------ Records for this task ------

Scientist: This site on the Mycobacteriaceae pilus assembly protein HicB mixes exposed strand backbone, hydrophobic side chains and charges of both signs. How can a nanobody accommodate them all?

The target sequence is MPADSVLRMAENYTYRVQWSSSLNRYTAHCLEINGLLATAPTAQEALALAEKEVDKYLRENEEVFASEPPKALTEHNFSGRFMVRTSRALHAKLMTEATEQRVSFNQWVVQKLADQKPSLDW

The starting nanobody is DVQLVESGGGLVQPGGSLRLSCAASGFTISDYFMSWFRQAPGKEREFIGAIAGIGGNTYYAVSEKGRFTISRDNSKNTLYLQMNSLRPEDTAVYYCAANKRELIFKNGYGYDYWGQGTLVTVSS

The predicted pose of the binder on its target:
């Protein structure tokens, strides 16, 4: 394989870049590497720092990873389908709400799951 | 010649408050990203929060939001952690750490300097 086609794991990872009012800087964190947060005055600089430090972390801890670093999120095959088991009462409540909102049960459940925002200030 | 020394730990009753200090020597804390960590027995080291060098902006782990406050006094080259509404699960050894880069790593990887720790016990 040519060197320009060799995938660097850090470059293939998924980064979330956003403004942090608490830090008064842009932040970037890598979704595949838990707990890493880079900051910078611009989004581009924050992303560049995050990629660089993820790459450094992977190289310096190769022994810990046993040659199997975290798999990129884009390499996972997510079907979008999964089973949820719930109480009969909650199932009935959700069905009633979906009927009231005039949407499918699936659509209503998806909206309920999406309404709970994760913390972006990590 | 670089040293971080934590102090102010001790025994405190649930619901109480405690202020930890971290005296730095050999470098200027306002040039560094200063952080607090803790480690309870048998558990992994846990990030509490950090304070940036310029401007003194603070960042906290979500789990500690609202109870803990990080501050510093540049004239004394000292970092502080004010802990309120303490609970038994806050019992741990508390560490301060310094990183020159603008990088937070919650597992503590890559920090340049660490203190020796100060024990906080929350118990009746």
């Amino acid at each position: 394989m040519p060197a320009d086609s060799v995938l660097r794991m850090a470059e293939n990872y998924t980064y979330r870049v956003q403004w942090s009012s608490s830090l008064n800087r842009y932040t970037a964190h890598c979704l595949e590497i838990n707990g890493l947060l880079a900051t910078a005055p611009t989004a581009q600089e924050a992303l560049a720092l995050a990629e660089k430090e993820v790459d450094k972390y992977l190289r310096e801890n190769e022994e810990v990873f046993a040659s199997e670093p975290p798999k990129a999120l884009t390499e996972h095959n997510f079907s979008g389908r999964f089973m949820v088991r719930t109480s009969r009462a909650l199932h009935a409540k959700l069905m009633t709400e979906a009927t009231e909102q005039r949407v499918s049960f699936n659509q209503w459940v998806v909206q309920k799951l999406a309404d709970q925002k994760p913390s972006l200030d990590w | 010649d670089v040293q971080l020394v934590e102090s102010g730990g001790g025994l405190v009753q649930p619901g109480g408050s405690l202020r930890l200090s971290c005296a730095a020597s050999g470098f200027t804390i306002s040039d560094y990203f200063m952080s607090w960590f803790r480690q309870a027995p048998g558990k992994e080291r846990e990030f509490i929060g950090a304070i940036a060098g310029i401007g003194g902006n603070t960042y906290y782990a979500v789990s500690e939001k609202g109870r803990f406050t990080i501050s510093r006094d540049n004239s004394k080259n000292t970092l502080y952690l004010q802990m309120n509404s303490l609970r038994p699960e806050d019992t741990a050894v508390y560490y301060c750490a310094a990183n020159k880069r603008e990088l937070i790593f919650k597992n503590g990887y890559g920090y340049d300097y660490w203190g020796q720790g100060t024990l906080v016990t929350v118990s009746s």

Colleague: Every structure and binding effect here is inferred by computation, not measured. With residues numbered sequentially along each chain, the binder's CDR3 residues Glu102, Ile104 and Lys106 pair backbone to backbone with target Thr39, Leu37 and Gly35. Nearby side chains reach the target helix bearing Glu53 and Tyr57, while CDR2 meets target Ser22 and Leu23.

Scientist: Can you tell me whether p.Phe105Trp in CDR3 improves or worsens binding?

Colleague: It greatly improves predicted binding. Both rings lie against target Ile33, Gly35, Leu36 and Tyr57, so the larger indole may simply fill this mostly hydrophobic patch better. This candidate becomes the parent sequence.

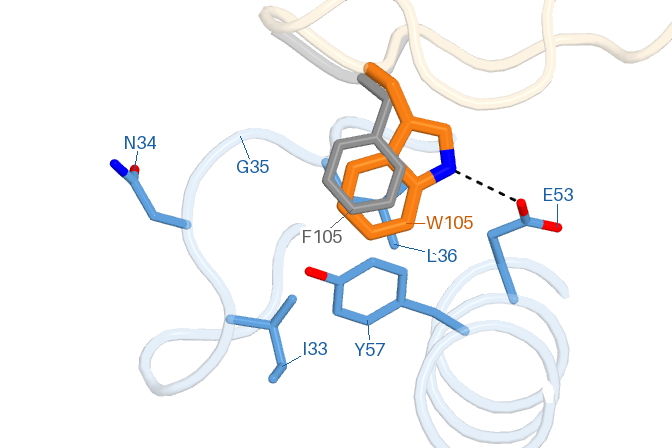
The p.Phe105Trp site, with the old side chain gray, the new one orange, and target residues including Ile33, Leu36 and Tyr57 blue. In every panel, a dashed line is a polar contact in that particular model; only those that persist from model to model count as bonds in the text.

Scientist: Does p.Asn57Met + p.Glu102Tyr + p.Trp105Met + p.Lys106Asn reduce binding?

------

> **What you have to do**
Return the entries above unchanged, starting at the first line and stopping after the line with "The predicted pose".

> **Output for this task**
Scientist: This site on the Mycobacteriaceae pilus assembly protein HicB mixes exposed strand backbone, hydrophobic side chains and charges of both signs. How can a nanobody accommodate them all?

The target sequence is MPADSVLRMAENYTYRVQWSSSLNRYTAHCLEINGLLATAPTAQEALALAEKEVDKYLRENEEVFASEPPKALTEHNFSGRFMVRTSRALHAKLMTEATEQRVSFNQWVVQKLADQKPSLDW

The starting nanobody is DVQLVESGGGLVQPGGSLRLSCAASGFTISDYFMSWFRQAPGKEREFIGAIAGIGGNTYYAVSEKGRFTISRDNSKNTLYLQMNSLRPEDTAVYYCAANKRELIFKNGYGYDYWGQGTLVTVSS

The predicted pose of the binder on its target:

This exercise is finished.